Each group tackled a distinct aspect of the urban mobility system, tailoring their solutions to solving specific issues. Their solutions included:

  • regional integration (increasing inter-operator co-fare and payment systems);
  • dynamic shuttles servicing a series of unique user-group needs;
  • health- and senior-specific mobility services (as well as senior empowerment programs and tech on-boarding initiatives, as tech is often one of the greatest inter-generational barriers to service uptake);
  • restructuring of fees or their elimination altogether and new revenue streams for transit operators (value proposition of free transit, but fees attached to Wi-Fi or cell service etc.);
  • new integrated mobility configurations (facilitating the integration of bike share, subway and regional train hubs);
  • the re-imagining of existing commutes (via micro-regional transit or co-working hubs, as the best commute is no commute and the second best is one that is super local); and
  • a variety of iterations of Mobility-as-a-Service (from a full integrated seamless payment and on-demand suite of mobility services integrating public transit, bike share, ride share, taxis, micro-transit or accessibility transport at a regional or community levels).

We are witnessing real changes to the ways people want to, will need to and already do move throughout the GTHA and we’ll continue to see shifts in technology, ideas about ownership, integrated mobility options, electric and autonomous vehicles, new energy solutions and variations of Mobility-as-a-Service, among many other changes.

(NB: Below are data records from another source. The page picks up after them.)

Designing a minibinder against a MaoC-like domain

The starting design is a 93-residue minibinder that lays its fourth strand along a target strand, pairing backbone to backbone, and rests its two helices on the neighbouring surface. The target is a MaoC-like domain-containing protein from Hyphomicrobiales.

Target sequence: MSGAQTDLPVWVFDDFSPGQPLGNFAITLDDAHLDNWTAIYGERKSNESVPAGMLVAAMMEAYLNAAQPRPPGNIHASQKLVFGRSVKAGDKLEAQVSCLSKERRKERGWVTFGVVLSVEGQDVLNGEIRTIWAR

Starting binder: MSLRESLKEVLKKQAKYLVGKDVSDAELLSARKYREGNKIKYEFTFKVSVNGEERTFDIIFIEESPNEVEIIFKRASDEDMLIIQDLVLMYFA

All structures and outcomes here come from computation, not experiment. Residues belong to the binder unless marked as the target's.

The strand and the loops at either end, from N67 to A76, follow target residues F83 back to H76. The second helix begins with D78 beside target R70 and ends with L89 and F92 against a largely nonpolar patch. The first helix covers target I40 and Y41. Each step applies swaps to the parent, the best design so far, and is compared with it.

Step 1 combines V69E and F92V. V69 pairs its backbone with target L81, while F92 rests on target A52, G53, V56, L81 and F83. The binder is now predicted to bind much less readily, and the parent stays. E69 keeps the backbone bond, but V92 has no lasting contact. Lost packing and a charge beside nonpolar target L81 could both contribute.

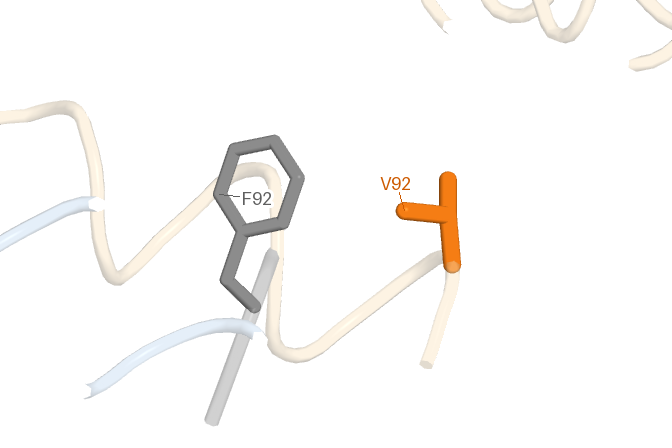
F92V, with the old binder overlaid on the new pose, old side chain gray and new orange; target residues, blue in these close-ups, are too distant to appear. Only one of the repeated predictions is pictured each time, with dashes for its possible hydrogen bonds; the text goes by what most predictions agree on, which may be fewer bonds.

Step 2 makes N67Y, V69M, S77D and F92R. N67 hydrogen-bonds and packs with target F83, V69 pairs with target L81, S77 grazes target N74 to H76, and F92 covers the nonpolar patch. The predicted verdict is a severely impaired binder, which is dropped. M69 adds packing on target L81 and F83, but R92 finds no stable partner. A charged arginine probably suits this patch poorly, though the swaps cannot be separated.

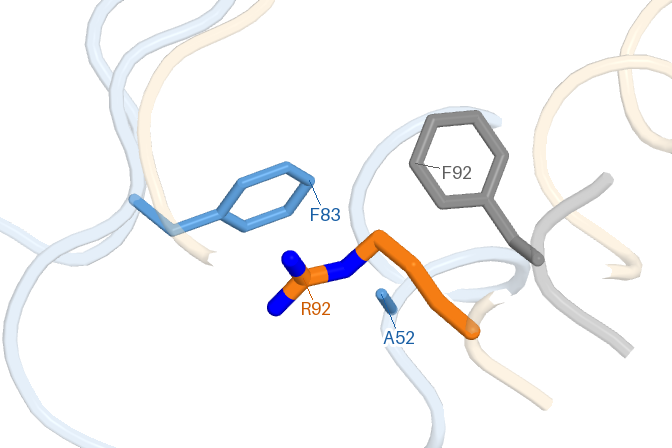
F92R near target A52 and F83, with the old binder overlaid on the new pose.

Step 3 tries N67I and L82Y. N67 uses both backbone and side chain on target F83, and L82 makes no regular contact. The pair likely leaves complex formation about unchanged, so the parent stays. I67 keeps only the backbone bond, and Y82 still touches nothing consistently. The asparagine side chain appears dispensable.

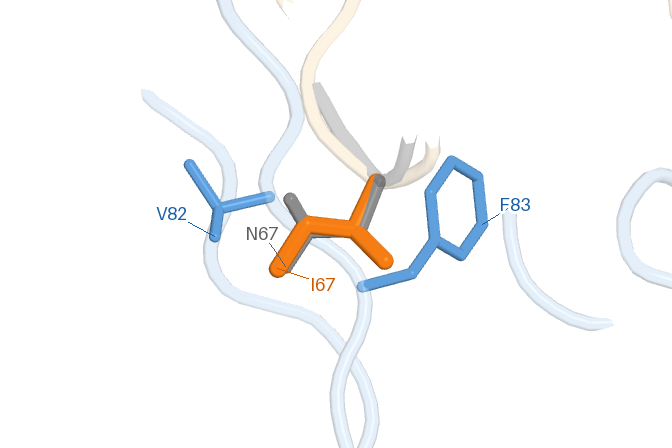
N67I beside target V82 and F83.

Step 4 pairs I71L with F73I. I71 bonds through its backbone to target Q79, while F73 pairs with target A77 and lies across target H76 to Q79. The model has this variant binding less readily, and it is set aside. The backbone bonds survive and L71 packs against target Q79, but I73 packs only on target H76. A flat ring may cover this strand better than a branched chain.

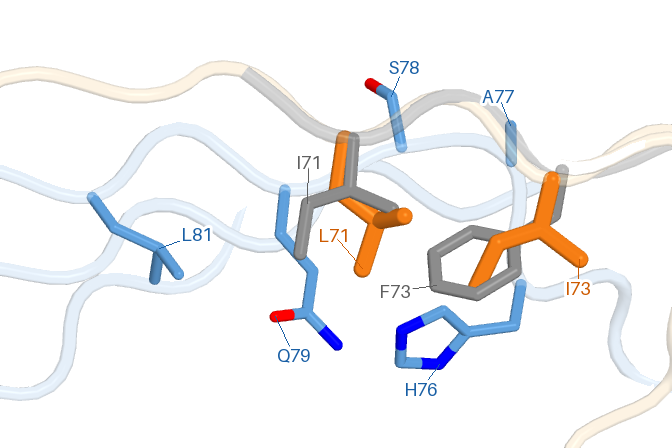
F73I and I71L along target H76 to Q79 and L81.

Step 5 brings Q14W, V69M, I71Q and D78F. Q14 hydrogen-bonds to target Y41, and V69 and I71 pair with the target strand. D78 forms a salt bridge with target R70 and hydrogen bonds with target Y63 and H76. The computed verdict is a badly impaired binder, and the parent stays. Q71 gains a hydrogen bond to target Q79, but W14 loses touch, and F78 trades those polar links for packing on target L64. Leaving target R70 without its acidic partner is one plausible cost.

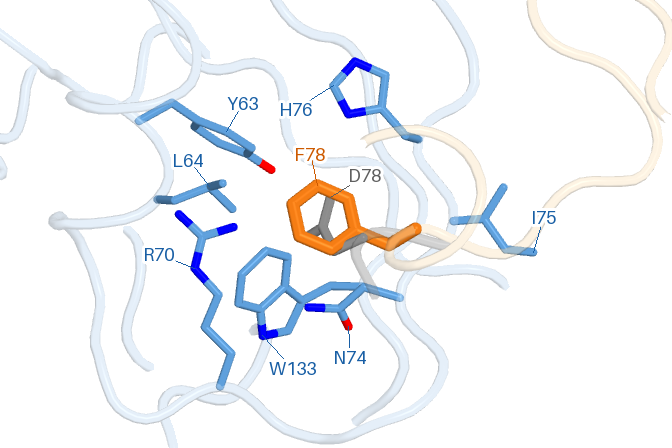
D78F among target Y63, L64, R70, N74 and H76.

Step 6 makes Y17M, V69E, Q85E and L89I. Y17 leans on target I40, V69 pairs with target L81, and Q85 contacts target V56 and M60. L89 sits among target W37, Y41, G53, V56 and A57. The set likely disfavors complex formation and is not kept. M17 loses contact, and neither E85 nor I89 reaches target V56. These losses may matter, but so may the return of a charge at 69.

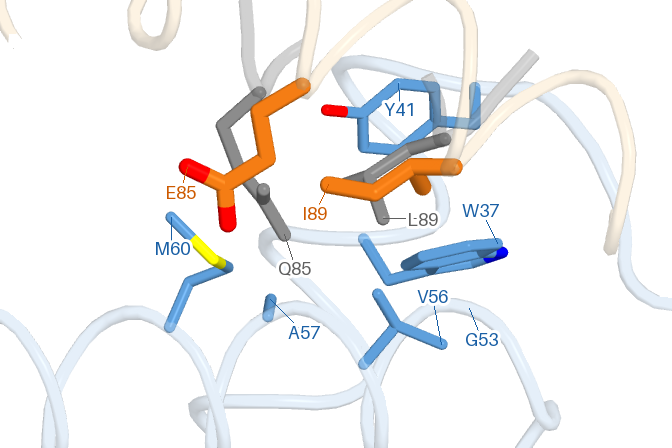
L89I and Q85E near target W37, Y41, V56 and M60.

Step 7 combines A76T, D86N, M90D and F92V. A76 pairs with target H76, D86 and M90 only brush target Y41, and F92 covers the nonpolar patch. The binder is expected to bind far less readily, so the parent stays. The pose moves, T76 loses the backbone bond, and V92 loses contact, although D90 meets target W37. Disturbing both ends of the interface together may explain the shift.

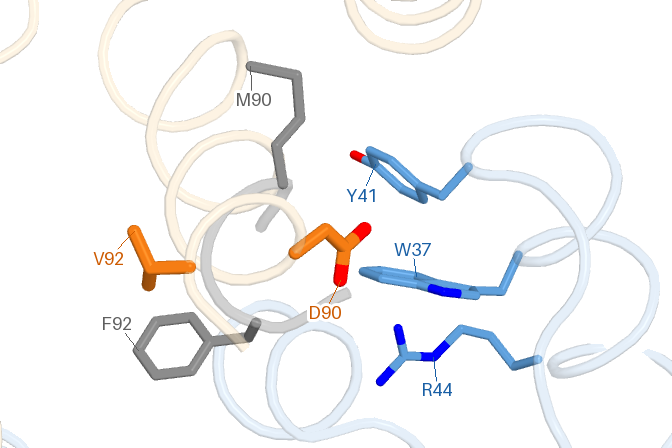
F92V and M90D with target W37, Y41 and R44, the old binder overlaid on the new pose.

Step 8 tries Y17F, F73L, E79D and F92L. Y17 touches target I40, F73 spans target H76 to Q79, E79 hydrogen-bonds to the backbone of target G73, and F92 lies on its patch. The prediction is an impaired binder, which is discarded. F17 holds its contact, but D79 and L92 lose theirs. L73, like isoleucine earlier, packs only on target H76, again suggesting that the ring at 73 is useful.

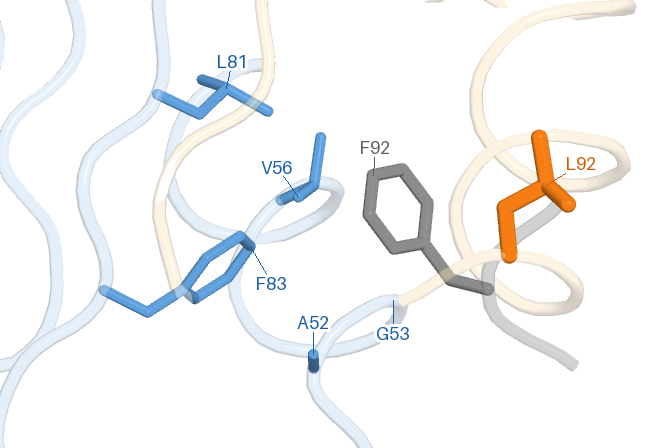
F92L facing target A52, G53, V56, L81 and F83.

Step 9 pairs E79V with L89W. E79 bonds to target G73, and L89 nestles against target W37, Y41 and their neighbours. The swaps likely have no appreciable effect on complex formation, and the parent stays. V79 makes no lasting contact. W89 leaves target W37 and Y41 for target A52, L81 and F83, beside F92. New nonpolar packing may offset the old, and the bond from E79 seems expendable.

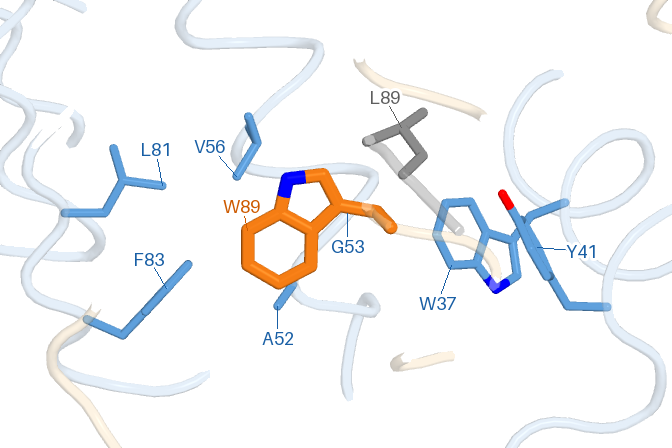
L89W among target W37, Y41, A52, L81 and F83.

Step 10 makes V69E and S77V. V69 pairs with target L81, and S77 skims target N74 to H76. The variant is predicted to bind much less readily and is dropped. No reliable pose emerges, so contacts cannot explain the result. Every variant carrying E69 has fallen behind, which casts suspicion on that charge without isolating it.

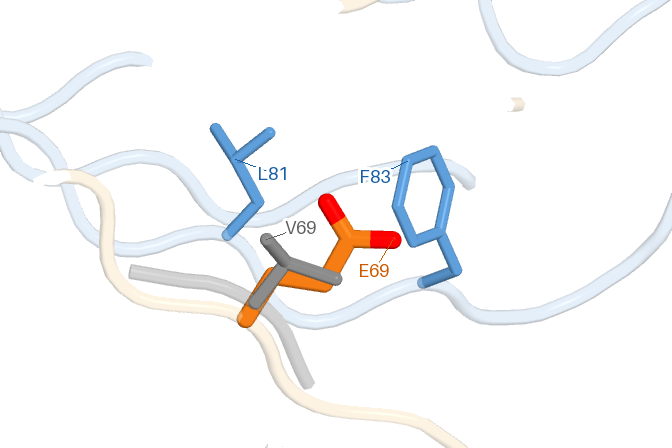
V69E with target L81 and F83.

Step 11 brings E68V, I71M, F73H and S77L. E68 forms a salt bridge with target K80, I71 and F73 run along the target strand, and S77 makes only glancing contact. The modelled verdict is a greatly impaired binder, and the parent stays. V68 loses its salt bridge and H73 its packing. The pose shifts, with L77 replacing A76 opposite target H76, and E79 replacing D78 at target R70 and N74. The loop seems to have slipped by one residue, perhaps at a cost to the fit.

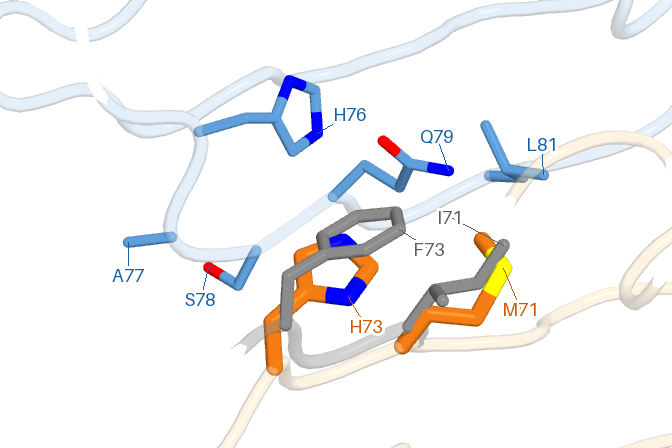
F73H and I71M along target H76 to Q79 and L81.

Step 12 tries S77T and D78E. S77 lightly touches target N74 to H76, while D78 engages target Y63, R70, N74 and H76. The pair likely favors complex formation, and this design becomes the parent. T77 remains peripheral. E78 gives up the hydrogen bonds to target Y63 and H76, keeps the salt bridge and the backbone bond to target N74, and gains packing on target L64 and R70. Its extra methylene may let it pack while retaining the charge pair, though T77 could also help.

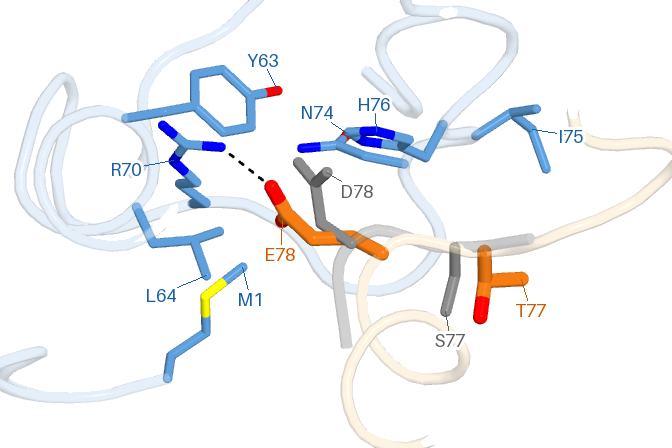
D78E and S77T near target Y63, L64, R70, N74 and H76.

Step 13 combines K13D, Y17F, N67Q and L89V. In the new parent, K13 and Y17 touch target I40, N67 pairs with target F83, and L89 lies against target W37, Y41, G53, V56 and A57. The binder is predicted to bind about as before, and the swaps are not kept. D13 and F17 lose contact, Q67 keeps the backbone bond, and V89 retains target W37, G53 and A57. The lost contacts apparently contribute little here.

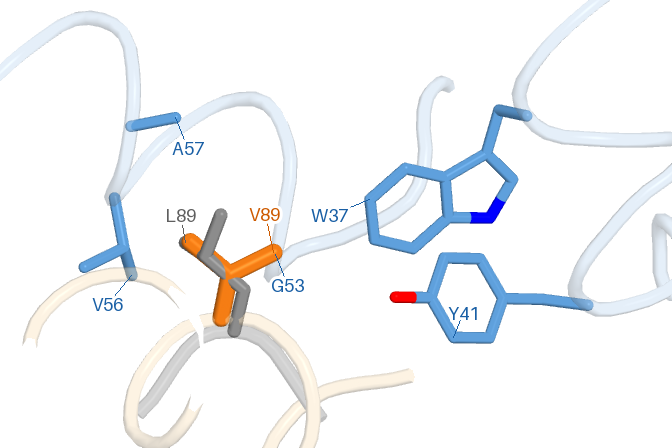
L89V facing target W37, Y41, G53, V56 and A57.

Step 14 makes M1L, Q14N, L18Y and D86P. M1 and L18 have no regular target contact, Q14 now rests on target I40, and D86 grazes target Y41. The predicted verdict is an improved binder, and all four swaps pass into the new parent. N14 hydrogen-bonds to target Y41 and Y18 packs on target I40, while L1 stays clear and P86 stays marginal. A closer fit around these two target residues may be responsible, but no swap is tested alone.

Events like this one demonstrate that while real problems exist, there are many passionate problem-solvers out there who see the future of mobility throughout the GTHA as more accessible, equitable, affordable, efficient, safe and ultimately enjoyable for all.

Next steps

In the coming months, MaRS will publish a report on the trends, ideas and solutions identified at the design camp. In the meantime, the team is conducting field research with Bridgeable on commuter challenges and the barriers to changing travel behaviour. With support from Toronto Atmospheric Fund, government, transit planning and implementation organizations, MaRS is designing pilot projects that will address acute mobility challenges in the GTHA. The first of these pilots will be announced soon.